## EXERCISE
Write out only the opening lines of the entries, through the line with "The two are".

## PROVIDED INFORMATION
:::
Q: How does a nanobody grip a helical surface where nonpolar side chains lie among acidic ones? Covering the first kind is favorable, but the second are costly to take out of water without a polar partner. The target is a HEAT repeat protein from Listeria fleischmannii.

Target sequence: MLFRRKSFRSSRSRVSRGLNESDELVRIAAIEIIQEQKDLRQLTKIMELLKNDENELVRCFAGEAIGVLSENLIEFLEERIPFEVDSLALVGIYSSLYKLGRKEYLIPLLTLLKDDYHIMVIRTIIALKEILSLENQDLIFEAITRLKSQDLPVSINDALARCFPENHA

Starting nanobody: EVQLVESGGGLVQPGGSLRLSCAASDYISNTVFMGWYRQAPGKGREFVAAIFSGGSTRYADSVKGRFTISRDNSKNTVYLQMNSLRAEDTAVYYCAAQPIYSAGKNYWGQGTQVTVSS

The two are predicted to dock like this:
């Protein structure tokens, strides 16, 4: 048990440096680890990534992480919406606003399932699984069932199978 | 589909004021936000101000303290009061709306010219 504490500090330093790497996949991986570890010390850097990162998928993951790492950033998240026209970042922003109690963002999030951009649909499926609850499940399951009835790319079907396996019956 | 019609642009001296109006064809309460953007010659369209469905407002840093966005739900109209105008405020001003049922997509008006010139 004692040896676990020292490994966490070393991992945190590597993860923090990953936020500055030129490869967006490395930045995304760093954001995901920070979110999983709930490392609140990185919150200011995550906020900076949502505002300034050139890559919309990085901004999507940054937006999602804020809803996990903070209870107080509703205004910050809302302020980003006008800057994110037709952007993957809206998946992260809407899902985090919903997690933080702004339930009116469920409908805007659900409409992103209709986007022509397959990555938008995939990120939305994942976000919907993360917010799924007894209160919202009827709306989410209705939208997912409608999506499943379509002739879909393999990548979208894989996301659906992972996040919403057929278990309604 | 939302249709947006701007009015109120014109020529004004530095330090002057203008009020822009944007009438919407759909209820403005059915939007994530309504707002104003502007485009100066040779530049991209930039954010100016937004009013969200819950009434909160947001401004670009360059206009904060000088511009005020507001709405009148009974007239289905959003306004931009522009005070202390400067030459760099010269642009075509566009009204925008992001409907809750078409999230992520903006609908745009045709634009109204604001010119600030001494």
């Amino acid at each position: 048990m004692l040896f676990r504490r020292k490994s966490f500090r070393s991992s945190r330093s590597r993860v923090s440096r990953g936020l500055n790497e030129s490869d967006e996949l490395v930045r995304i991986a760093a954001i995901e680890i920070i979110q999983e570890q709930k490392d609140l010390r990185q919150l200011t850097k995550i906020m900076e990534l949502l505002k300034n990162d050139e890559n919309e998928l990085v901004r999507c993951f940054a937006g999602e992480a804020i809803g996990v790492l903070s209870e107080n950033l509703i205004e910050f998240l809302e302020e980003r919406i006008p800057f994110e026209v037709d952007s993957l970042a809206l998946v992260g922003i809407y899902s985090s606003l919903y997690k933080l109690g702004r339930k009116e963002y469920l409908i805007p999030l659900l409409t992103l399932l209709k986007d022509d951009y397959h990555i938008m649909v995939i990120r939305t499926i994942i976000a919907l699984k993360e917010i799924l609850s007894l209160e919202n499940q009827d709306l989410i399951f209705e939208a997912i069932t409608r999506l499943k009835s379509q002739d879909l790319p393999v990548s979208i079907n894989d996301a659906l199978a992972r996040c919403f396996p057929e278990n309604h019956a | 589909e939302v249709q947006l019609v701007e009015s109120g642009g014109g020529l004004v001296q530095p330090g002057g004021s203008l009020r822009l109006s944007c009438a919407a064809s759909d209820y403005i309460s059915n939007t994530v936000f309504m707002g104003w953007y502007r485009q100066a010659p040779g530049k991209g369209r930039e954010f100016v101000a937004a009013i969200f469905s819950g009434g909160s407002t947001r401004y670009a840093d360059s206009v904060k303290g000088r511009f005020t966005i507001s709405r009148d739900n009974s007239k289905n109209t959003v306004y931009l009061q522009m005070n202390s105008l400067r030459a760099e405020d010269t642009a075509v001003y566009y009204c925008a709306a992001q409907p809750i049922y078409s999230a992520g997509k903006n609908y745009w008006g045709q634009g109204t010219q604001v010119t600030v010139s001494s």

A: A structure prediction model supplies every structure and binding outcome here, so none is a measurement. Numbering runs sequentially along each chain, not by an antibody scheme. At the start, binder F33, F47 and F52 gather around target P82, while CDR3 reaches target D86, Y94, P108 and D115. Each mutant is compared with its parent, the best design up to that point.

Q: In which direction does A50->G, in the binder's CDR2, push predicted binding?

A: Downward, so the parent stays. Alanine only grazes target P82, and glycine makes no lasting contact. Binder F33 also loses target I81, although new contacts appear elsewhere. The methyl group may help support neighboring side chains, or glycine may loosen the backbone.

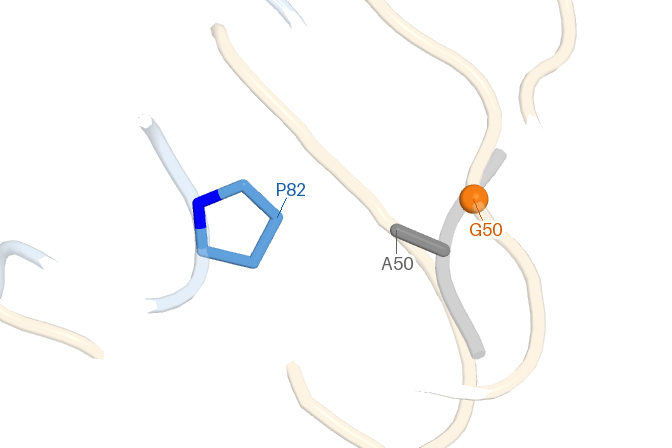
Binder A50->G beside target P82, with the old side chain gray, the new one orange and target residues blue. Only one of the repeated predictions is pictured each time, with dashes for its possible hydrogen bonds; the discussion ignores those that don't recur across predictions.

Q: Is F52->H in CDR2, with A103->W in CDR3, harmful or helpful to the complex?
:::
## ANSWER BOX
Q: How does a nanobody grip a helical surface where nonpolar side chains lie among acidic ones? Covering the first kind is favorable, but the second are costly to take out of water without a polar partner. The target is a HEAT repeat protein from Listeria fleischmannii.

Target sequence: MLFRRKSFRSSRSRVSRGLNESDELVRIAAIEIIQEQKDLRQLTKIMELLKNDENELVRCFAGEAIGVLSENLIEFLEERIPFEVDSLALVGIYSSLYKLGRKEYLIPLLTLLKDDYHIMVIRTIIALKEILSLENQDLIFEAITRLKSQDLPVSINDALARCFPENHA

Starting nanobody: EVQLVESGGGLVQPGGSLRLSCAASDYISNTVFMGWYRQAPGKGREFVAAIFSGGSTRYADSVKGRFTISRDNSKNTVYLQMNSLRAEDTAVYYCAAQPIYSAGKNYWGQGTQVTVSS

The two are predicted to dock like this:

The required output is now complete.